We are wired to look for problems, to scan for danger, and to react to perceived danger.
In the face of perceived danger, the nervous system cues the body to go into fight, flight, or freeze mode.
We often think of fight-flight-freeze as a physical response. But it isn’t only physical.
Fight: Some people tend to attack with fists or weapons. Others attack with words or tone of voice.
Flight: Sometimes we physically run away. We may defer or procrastinate on projects. Or we escape into work, food, alcohol, sex, social media, or other compulsions.
Freeze: We may stand in one spot, physically unable to move. We may go into a mental spin of overwhelm or confusion, the equivalent of the spinning beachball on the Mac — which happens for the same reason. Perhaps we might crash and emotionally or mentally shut down — like an app that folds under the weight of too much processing. Or we might “freeze out” other people because we fear that we will get hurt if we allow them to get too close.

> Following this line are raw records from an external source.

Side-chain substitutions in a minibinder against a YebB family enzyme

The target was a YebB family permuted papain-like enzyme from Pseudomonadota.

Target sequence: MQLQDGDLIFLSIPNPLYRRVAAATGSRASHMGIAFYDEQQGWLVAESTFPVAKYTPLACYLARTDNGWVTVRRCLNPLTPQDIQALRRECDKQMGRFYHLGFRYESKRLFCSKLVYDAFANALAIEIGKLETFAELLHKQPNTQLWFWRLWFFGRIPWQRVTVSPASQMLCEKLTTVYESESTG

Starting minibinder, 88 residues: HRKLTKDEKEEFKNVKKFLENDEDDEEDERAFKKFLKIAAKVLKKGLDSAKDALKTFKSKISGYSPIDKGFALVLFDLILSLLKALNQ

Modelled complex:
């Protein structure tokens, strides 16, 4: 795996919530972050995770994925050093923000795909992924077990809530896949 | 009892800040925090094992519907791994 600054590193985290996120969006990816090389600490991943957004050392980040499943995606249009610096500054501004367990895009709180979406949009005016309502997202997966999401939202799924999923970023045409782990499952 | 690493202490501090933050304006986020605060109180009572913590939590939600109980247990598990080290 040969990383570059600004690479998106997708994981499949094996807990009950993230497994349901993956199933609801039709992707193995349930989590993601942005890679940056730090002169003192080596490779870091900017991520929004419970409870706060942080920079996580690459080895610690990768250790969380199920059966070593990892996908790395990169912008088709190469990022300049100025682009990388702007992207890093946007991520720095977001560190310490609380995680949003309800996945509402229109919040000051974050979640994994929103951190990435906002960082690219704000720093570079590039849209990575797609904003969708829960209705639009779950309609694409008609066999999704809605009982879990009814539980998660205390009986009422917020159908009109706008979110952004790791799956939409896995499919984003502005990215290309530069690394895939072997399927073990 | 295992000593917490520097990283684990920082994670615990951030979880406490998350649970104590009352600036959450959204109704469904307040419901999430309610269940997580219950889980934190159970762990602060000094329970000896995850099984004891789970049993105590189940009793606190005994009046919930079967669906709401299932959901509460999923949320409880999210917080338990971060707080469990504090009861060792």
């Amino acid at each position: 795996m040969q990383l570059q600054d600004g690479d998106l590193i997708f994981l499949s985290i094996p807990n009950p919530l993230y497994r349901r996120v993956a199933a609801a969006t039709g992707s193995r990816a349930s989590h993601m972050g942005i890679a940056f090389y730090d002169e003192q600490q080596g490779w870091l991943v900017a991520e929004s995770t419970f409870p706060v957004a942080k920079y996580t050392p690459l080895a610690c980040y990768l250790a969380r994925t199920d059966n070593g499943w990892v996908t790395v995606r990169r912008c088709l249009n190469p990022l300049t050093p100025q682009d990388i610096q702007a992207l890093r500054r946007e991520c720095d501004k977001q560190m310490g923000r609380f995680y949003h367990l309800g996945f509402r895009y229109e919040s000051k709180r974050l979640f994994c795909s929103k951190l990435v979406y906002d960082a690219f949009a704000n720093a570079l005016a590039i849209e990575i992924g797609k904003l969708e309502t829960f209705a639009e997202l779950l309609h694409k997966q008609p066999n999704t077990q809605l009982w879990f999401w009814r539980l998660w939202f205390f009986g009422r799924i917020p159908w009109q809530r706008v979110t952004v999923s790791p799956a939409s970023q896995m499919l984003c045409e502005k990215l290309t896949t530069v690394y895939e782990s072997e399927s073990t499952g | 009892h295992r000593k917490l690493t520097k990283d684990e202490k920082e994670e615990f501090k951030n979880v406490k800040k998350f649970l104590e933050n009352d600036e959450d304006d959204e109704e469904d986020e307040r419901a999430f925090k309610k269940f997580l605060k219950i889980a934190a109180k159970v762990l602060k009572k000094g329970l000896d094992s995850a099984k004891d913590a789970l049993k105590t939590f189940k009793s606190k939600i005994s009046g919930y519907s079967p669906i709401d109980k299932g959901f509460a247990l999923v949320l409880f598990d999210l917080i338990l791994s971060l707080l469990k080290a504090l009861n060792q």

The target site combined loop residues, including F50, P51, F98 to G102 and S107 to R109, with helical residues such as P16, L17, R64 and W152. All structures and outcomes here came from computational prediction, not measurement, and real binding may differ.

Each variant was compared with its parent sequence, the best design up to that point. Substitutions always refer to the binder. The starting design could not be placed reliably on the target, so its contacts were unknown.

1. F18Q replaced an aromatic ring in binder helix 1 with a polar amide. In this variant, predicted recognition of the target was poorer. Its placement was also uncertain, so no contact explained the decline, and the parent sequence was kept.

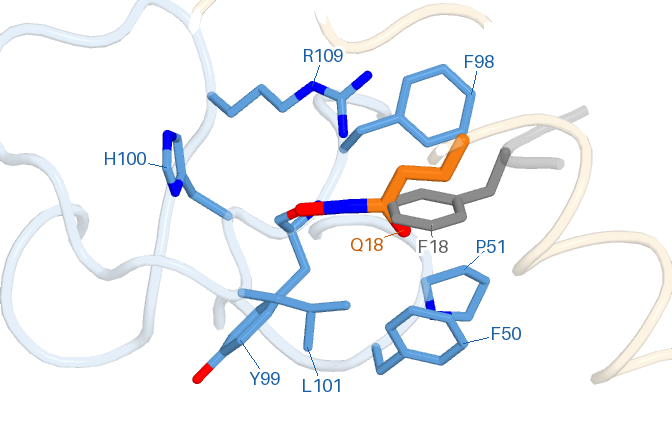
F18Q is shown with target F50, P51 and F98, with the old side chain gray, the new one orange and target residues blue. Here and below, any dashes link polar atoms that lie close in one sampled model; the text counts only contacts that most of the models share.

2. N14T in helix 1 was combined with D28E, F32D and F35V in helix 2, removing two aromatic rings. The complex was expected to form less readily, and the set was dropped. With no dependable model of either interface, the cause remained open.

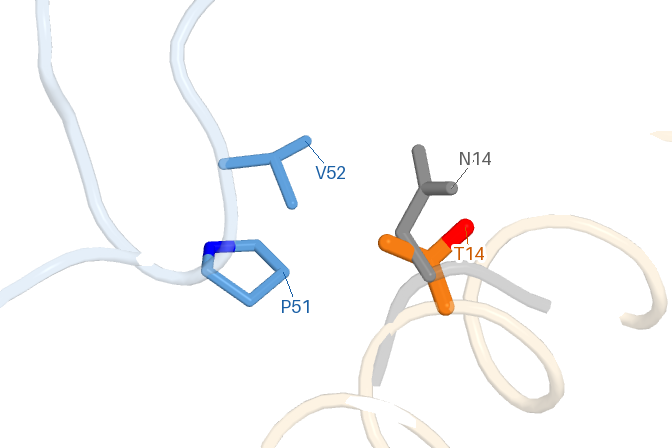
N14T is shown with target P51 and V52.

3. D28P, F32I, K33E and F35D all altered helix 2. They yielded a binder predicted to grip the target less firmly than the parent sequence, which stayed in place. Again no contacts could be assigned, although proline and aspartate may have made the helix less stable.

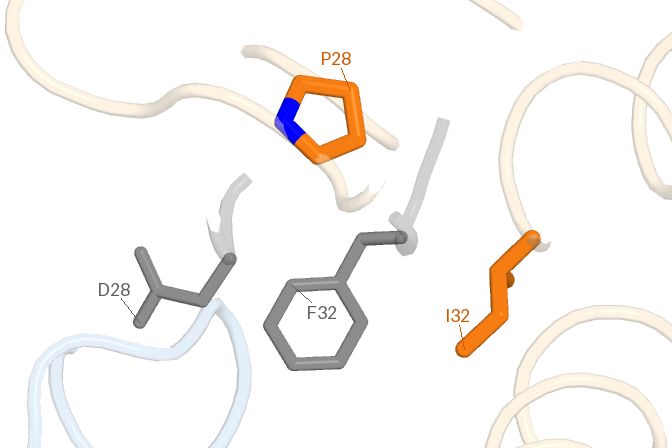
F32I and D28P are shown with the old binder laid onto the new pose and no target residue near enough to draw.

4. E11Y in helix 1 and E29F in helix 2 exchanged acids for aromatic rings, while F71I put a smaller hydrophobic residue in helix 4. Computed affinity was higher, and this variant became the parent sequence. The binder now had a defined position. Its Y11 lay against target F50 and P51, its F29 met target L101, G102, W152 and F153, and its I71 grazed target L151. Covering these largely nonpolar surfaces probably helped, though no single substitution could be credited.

Each of us has our preferred responses to stressors and triggers.
These responses are habits.
And these habits block us from fully activating our creativity and productivity, engaging in constructive, meaningful relationships, and pursuing a life of meaning and purpose.
Our Operating System Doesn’t Keep Pace
In ancient times, if you bumped up against something during the day, that thing was likely a predator that would eat you alive. Your nervous system developed habits to protect you. In my daily life, I get bumped into multiple times a day: on the streets and subways of NYC. Rarely is this a threat to my life. The nervous system doesn’t know the difference.
Even if you’re not a city-dweller, your nervous system is often under attack. Just as the body responds to the nervous system, the nervous system responds to the body. Whether it’s “hustling,” racing to meet deadlines, consuming too much information, or life changes, every day we take actions that communicate to our ancient operating system that we are in danger.
Why This Matters
Lest you think this is just some spiritual talk that doesn’t relate to productivity, here’s why this matters:
Safety is the number one priority for the body, mind, and spirit. When the nervous system perceives that it is in danger, it directs all available resources to get out of danger. The resources get used for fight-flight-freeze instead of for processing new information, nurturing connections, articulating ideas, creative thinking, and the other work that we desire to do.
We are working with an old operating system that treats many things as danger when they aren’t really putting us at risk. That perceived danger diverts resources to creating safety, leaving us without the resources we need to create our work.
We Can Update Our Operating Systems
The good news is that we can update our operating system. The bad news is that unlike your iPhone, the body’s operating system doesn’t get updated automatically.
Updating the operating system is a manual effort. To update the operating system, we must break the habits of fight-flight-freeze. These are stubborn, engrained, habits that don’t disappear easily. Our task is to break these habits.
This is not optional. This is foundational. It is the work that supports the work.
Just like you would update the operating system on your phone or computer, you must update the operating system that runs your body, mind, emotions, and spirit.